Modelos mais precisos devem ser propostos para obtenção de componentes genéticos mais confiáveis. Existem vários métodos para estimação destes componentes; todavia, o método da Máxima Verossimilhança Restrita – REML (“Restricted Maximum Likelihood”), desenvolvido por Patterson & Thompson (1971), é o mais usado atualmente. O REML baseia-se no princípio de maximização do logaritmo da função densidade de probabilidade das observações, que considera a perda de graus de liberdade na estimação dos efeitos fixos.
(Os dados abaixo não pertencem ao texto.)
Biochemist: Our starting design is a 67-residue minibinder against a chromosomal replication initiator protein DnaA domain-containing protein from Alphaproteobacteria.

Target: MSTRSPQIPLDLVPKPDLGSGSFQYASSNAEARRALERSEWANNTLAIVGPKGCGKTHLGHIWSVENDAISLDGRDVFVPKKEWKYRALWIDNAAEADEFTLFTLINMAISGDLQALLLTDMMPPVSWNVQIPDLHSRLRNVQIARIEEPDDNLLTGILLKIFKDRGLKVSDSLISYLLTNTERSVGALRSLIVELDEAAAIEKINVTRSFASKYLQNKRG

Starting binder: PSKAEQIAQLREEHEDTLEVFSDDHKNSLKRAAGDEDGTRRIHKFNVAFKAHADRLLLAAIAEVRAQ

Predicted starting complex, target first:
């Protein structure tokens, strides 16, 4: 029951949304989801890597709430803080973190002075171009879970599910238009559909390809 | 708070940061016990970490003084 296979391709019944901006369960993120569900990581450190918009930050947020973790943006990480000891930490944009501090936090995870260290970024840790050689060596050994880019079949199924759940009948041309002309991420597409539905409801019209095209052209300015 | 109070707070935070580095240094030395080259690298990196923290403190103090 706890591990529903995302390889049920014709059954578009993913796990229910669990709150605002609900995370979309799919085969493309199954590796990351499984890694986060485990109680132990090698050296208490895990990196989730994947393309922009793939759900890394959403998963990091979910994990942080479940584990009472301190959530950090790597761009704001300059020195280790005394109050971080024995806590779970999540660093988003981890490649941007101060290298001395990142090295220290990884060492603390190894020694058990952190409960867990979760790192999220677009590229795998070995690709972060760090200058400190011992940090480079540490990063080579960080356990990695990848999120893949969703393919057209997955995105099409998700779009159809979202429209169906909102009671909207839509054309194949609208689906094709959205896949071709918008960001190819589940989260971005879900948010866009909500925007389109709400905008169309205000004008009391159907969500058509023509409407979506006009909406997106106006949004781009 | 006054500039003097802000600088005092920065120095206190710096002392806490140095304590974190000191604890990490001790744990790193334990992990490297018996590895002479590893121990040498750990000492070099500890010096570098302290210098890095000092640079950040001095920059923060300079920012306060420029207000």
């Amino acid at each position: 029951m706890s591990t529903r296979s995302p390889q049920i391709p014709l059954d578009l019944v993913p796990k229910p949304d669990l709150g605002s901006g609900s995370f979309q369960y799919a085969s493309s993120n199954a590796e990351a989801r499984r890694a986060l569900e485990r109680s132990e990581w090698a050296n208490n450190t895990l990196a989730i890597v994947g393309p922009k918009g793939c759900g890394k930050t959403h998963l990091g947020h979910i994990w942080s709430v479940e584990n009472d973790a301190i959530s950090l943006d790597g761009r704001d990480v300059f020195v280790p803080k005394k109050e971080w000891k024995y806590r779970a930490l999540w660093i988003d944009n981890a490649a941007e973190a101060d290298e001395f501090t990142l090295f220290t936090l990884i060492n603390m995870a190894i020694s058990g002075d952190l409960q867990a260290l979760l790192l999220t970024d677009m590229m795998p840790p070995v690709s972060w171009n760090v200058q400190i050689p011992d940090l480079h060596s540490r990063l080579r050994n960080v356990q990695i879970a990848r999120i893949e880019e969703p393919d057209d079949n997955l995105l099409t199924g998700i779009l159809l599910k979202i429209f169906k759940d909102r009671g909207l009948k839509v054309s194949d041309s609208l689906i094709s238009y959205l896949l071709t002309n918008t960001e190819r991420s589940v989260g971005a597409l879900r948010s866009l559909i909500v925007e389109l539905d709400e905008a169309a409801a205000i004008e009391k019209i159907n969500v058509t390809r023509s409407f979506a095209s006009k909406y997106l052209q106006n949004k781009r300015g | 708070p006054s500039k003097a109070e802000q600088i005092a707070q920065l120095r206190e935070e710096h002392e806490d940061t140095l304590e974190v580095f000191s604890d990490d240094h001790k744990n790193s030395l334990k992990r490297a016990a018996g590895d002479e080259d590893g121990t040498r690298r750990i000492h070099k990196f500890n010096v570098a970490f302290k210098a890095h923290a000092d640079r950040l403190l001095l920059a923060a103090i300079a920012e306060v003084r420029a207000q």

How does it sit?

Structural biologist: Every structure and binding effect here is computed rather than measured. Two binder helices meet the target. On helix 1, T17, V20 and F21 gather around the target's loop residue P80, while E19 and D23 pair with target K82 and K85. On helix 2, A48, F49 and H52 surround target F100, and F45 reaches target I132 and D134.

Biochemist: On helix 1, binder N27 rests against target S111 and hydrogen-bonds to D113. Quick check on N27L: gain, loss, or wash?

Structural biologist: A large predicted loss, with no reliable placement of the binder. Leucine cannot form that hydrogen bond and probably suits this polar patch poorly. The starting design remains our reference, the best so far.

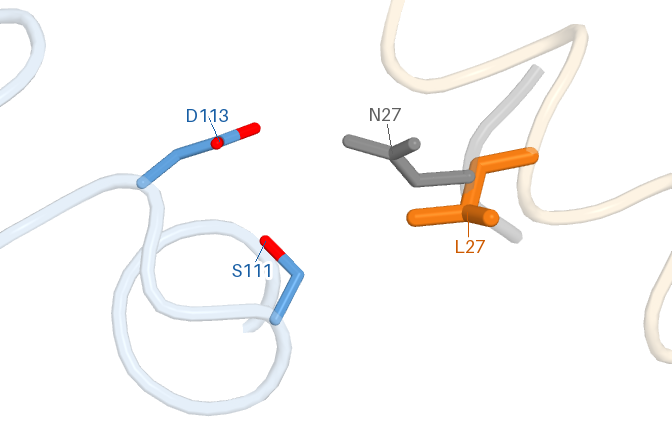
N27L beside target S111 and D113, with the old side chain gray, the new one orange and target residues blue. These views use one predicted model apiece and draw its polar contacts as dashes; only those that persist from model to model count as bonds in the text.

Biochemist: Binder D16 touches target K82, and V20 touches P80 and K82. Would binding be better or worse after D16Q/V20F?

Outro método que vem sendo utilizado para obtenção dos componentes de (co)variância e para avaliação genética, baseia-se na teoria Bayesiana, iniciada no século XVIII. A inferência Bayesiana utiliza métodos probabilísticos para descrever a incerteza sobre o verdadeiro valor de algum parâmetro (Blasco, 2001), considerando-se a existência de conhecimento, ou desconhecimento, inicial a respeito deste.

A utilização dos métodos Bayesianos permite obter, além das estimativas, o intervalo de confiança para a distribuição a posteriori dos componentes de (co)variância e pode ser mais vantajosa que a REML quando o arquivo de dados é muito grande e os modelos são bastante complexos (Van Tassell & Van Vleck, 1996).

Objetivou-se, neste estudo, estimar parâmetros genéticos via REML e inferência bayesiana (Amostrador de Gibbs) em características de importância econômica em uma população de suínos da raça Large White. Este estudo foi organizado em três capítulos.

No primeiro capítulo foi observado que o modelo que incluía os efeitos aleatórios comum de leitegada e efeito materno, além do efeito genético aditivo foi o que melhor se ajustou aos dados numa população de 39.381 animais, e as estimativas de herdabilidade, via REML, neste modelo foram em torno de 0,28 e 0,45, respectivamente para a característica idade para atingir 100 kg (IDA) e espessura de toucinho (ET).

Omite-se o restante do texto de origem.